The tension of their meeting reflects Winston’s extreme state of anxiety, produced by the totalitarian context. He hears Julia walk up behind him and his first assumption is that he will be arrested. She parts the bushes to lead him on to the secret place, like the Batmobile entering the bat cave. https://www.youtube.com/watch?v=b5xt2z07ebk
This beautiful paradise, this grassy knoll shut in by tall saplings, has an air of unreality, a sense that this love is impossible and cannot last. After they kiss, with Winston feeling incredulity and pride, he explains his fear that she was in the Thought Police, which Julia takes as a tribute to the excellence of her disguise. Her black-market chocolate stirs powerful troubling memories. As they discuss the need to conform to be safe, she tells Winston she could see he was against the Party.
Standing in the shade of hazel bushes, the sunlight filtering through innumerable leaves, Winston has a shock of recognition, his dream of the Golden Country. A thrush pours forth a torrent of song before them, making obeisance to the sun. As they make love in the hidden grove, Julia flings away her overalls in a gesture by which a whole civilization seemed to be annihilated.

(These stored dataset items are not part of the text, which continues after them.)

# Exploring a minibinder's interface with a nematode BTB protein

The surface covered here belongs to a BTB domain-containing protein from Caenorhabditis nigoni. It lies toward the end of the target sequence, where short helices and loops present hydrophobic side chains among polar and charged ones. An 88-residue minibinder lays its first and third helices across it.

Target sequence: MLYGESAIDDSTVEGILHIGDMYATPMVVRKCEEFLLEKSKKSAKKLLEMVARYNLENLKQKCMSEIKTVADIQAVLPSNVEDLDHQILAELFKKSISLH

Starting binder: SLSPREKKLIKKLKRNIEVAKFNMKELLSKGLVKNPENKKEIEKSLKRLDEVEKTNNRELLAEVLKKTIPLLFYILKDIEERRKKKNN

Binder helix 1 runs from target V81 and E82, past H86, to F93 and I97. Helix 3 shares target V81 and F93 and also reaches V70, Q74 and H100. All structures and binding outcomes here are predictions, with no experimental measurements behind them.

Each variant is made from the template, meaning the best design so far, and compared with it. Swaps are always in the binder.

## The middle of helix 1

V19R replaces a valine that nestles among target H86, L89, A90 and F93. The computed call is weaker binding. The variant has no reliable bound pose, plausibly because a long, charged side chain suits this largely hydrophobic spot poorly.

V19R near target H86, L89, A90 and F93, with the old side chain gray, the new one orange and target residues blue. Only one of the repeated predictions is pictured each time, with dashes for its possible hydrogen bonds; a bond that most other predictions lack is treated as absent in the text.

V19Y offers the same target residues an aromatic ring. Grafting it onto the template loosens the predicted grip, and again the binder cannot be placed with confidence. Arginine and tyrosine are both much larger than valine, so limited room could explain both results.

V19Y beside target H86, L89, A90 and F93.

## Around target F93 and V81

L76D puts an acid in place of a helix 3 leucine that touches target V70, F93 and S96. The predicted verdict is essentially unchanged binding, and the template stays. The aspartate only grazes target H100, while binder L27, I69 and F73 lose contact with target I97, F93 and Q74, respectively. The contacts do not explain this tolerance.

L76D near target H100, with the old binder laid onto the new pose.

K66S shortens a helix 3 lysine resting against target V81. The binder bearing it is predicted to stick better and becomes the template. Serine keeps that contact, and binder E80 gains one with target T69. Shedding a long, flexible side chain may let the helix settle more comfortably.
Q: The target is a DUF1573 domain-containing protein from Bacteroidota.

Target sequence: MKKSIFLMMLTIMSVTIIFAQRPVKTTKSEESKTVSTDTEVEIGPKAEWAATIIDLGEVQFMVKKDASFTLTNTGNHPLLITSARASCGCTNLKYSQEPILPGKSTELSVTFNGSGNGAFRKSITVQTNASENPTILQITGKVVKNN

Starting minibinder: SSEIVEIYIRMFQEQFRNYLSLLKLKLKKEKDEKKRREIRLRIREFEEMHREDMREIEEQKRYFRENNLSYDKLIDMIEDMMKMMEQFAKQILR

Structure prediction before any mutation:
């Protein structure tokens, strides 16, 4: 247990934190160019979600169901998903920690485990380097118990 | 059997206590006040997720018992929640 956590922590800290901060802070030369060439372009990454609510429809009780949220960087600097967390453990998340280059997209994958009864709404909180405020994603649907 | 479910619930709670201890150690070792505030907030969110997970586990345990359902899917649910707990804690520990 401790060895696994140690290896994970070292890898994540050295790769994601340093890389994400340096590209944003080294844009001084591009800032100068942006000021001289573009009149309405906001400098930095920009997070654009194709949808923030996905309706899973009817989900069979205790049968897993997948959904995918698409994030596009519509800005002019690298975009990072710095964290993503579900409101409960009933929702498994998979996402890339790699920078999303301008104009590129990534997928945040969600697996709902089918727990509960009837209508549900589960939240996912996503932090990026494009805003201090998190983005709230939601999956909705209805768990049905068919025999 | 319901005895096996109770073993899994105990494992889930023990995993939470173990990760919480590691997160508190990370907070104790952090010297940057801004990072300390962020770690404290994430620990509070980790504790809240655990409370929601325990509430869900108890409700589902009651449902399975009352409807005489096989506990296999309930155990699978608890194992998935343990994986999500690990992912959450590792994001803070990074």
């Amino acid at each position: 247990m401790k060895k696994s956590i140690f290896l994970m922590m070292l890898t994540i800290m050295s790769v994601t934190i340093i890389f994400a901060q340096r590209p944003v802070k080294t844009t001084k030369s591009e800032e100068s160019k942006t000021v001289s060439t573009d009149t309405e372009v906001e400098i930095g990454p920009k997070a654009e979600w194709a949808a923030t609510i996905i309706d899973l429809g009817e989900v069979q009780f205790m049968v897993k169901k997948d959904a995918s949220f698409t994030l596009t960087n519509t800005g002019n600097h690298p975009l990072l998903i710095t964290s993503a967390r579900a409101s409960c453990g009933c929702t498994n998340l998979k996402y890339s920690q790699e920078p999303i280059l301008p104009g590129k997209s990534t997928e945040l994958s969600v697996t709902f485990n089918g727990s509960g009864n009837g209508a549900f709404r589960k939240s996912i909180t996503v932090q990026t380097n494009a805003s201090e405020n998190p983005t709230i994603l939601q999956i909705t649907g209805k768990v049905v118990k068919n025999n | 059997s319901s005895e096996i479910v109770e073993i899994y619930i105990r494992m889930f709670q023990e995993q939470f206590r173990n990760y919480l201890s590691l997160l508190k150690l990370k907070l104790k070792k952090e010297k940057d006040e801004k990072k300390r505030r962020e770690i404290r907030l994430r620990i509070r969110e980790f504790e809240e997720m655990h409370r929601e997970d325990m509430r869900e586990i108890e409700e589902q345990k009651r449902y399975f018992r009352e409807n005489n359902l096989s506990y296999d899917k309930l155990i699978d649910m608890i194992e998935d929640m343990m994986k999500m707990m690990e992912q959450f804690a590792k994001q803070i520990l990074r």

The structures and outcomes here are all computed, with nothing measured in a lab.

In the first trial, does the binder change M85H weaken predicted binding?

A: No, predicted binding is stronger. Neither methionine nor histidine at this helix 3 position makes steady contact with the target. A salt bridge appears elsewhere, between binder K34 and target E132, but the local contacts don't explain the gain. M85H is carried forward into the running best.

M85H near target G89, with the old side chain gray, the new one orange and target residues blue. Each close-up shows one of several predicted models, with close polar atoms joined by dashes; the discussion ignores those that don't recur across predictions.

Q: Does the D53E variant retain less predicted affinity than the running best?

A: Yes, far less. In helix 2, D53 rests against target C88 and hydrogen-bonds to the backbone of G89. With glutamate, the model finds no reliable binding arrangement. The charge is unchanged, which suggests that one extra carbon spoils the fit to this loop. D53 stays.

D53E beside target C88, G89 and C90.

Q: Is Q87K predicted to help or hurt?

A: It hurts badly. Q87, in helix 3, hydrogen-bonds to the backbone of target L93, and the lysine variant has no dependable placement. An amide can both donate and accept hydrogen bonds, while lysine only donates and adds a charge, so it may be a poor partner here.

Winston’s sense that animal instinct is the force that will tear the Party to pieces leads him to see their embrace as a political act. When a pair of overalls symbolises civilization, representing the themes of austerity, production, conformity and shapelessness, 1984 draws us into the vast trauma of human life in the mid twentieth century. The confused puritanical ideologies and incompatible messianic visions of political progress have inevitably clashed in the great wars from which the world is still recoiling today.
Orwell himself observed this trauma at first hand, seeing British colonialism in Burma as a policeman’s son, studying with England’s social elite at the aristocratic Eton College, demanding a sense of reality through his studies of the down and out in Paris and London and the suffering of the poor on the road to Wigan pier, and most definitively, seeing the incoherence of progressive ideology as he fought with the Trotskyites in the Spanish Civil War, documented in his Homage to Catalonia.

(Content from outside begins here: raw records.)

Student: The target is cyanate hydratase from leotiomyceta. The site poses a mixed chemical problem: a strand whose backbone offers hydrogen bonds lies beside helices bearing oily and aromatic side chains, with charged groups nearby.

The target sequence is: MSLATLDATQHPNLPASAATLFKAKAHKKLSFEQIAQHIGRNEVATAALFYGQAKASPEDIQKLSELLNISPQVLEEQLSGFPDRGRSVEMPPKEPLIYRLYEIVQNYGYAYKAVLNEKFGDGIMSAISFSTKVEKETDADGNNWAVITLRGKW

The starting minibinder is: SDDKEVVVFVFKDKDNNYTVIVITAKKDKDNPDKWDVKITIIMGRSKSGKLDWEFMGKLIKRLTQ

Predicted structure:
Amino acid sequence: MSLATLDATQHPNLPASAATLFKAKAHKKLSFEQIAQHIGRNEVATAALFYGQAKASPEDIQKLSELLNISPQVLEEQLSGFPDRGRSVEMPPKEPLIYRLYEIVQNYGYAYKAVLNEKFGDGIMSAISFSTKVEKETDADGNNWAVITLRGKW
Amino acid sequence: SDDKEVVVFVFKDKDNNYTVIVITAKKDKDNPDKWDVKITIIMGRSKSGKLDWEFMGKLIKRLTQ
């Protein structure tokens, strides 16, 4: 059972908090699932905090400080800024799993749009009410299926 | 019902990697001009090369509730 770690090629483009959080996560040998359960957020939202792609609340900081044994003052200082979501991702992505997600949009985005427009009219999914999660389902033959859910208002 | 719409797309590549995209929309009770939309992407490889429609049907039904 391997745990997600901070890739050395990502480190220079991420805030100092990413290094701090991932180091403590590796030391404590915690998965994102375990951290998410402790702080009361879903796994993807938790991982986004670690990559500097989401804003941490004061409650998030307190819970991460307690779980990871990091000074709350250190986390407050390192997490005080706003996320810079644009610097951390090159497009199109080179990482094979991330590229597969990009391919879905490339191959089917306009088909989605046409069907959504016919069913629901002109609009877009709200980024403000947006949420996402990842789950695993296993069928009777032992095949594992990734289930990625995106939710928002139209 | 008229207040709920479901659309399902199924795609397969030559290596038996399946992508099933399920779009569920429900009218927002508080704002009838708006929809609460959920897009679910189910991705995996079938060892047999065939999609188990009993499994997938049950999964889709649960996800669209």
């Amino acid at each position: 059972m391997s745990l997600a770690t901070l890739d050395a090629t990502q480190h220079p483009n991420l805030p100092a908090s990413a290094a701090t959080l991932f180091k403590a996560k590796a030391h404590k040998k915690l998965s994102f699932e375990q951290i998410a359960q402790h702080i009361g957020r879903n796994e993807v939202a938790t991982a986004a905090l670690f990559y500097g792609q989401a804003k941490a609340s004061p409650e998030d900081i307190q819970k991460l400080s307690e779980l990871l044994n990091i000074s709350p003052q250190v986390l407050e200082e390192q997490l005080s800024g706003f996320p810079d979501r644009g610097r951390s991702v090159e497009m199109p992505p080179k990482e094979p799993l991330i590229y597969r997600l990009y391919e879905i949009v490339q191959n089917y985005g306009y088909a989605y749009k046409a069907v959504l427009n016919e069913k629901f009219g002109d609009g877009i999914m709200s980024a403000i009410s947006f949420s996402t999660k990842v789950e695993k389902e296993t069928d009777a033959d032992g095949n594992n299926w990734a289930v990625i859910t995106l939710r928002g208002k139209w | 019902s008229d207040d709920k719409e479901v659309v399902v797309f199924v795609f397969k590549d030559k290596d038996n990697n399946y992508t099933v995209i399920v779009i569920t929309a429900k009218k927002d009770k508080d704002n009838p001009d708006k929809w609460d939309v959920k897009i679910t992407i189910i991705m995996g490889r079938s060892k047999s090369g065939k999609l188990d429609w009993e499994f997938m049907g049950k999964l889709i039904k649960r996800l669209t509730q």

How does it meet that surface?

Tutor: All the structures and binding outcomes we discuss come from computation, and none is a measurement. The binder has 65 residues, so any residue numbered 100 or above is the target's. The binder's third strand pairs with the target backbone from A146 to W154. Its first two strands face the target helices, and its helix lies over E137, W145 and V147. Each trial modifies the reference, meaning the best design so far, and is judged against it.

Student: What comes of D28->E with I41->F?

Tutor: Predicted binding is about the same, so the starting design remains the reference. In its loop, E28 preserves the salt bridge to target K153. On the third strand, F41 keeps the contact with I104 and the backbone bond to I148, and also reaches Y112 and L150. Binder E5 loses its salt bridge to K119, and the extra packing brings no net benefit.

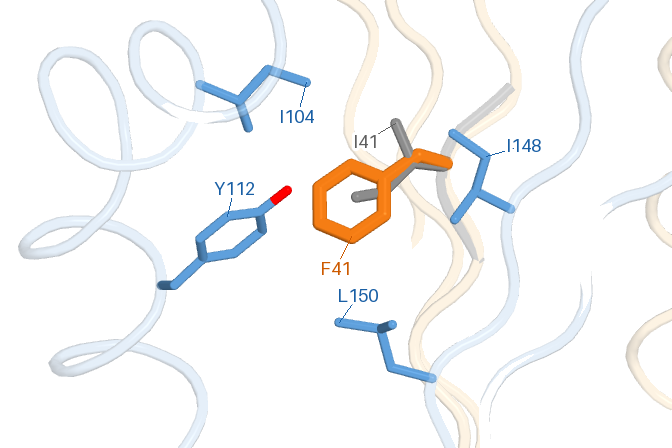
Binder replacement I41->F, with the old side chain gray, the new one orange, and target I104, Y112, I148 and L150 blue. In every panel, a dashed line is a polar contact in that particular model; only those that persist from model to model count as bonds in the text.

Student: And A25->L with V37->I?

Orwell’s greatest novels, 1984 and Animal Farm, are cautionary fables of the hypocrisy of communism. Yet they both retain a sense that communist ideals could be worthwhile if only some way of approaching them could be found that was compatible with human culture, without the appalling Procrustean twists. The awful incompatibility between totalizing Stalinist autocracy and human values generates the trauma of 1984, seen most vividly in this chapter in the great relief felt from a brief escape from the suffocating grip of the anonymous mass society of the modern world.